DS7 only has one club which is swimming. Unfortunately everything is a bit of a drive from us (swimming is a 1 hour round trip) so options are limited. There are a few kids I know who seem to do lots of clubs but it looks exhausting with all the travel on top. DS isn't really interested in anything else at the moment, although I'd be open to a local activity in the week if something comes up.

SkankingWombat · 23/07/2025 13:32

11yo DD1 has something 6 days a week (plus competitions once or twice a month on average), but it's actually only 2 sports with one of them taking just an hour once a week. Unfortunately, if they fall in love with a time-consuming sport and then do quite well at it, even 'just one extracurricular' can turn into quite a beast. On the cost front, her main sport is actually very reasonable with her 8hrs/wk costing just under double what the 30mins/wk cost us in the early days (comps, specialist equipment/clothing, and the extra food needed are obviously more on top of this, however...).
It also doesn't affect the time I get to spend with her too much as I volunteer with the club.
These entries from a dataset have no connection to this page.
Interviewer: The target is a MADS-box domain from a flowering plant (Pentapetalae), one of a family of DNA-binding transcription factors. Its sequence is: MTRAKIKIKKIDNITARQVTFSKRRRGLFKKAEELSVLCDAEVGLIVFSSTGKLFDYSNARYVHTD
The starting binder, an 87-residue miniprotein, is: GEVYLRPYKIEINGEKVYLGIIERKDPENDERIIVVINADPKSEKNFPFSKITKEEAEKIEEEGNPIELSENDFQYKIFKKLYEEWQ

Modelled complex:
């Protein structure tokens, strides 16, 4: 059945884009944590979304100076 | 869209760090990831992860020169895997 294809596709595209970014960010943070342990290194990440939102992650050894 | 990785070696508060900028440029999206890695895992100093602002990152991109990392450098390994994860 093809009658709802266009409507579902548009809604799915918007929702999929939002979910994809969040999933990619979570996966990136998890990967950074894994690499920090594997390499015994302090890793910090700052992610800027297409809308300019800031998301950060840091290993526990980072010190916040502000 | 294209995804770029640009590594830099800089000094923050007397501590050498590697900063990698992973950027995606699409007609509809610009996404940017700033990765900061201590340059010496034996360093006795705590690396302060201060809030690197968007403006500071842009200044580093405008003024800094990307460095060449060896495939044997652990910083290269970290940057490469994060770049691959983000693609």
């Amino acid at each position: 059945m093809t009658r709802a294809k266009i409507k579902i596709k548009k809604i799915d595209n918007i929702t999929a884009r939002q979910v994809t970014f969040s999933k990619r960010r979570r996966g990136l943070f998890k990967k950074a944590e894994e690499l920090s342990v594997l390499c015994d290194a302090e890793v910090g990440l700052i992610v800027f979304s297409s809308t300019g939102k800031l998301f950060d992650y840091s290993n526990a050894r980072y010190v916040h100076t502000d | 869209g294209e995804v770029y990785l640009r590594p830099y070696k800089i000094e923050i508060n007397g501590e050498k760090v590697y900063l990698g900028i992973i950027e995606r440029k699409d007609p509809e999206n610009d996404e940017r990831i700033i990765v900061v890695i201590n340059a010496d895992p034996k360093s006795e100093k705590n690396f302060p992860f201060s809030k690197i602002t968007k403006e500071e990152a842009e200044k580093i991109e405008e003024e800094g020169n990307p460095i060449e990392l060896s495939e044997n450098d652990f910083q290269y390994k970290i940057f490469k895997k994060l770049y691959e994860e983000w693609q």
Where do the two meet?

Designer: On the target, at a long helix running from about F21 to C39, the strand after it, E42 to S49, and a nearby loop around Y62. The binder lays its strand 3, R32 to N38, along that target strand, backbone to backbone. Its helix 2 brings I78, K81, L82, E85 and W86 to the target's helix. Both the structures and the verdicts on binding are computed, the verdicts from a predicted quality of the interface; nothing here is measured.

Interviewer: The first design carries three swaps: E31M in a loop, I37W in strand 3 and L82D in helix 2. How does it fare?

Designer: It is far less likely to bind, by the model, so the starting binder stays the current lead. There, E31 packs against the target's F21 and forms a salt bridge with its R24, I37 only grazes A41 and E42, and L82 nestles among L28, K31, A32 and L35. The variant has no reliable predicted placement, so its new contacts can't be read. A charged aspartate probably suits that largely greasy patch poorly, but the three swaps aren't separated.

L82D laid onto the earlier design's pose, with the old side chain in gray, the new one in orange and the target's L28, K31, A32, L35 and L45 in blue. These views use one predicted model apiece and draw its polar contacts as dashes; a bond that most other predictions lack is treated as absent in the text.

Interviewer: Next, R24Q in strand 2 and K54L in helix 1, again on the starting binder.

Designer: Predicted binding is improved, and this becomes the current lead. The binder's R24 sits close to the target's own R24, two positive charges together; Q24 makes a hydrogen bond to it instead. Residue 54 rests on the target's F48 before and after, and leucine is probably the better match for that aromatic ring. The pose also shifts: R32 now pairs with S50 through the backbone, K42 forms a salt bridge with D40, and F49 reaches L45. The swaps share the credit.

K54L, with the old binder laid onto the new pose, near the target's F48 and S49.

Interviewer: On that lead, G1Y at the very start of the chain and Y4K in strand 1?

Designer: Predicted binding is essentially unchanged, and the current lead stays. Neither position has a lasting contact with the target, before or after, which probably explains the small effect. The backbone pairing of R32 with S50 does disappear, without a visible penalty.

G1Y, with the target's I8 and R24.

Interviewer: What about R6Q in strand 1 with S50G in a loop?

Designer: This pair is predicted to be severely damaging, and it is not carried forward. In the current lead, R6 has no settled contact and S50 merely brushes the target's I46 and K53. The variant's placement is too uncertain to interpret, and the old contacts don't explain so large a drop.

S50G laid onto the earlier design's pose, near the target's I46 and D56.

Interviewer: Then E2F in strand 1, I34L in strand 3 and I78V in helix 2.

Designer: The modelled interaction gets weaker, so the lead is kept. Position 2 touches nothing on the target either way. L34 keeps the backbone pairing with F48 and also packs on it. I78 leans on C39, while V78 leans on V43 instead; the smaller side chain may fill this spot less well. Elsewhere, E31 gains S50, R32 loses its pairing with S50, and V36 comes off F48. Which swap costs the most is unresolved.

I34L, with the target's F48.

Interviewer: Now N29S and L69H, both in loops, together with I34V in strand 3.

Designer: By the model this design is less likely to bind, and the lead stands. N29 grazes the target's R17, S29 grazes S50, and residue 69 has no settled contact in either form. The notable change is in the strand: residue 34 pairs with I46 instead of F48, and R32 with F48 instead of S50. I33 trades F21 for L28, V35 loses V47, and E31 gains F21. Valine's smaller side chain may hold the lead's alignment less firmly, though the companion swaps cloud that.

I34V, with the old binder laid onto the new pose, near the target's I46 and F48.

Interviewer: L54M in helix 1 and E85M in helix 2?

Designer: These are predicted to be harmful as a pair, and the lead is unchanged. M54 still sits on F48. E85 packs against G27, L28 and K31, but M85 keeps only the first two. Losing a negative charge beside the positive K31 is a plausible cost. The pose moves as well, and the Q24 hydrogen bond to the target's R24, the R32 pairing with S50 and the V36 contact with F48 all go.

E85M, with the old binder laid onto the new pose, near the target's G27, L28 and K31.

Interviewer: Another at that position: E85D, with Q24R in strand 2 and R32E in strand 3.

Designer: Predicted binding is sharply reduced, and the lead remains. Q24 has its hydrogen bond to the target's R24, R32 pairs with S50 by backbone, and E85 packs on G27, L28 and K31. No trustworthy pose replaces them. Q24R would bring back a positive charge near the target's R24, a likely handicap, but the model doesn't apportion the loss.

Parents tend to car pool too, so with a bit of networking and reciprocating the taxi-ing can be massively reduced.

9yo DD2 does the same 2 hobbies as her sister, but for her this currently equals 3hrs and 3 days a week (with 2 of these hours and locations matching DD1's). She also does Cubs on top of this, which takes her to 4.5hrs/week over 4 days, plus comps for one of her sports 5 times a year (which her sister will also attend). There is only 1 day where they need to be at different locations at the same time, so it's very manageable between me and DH.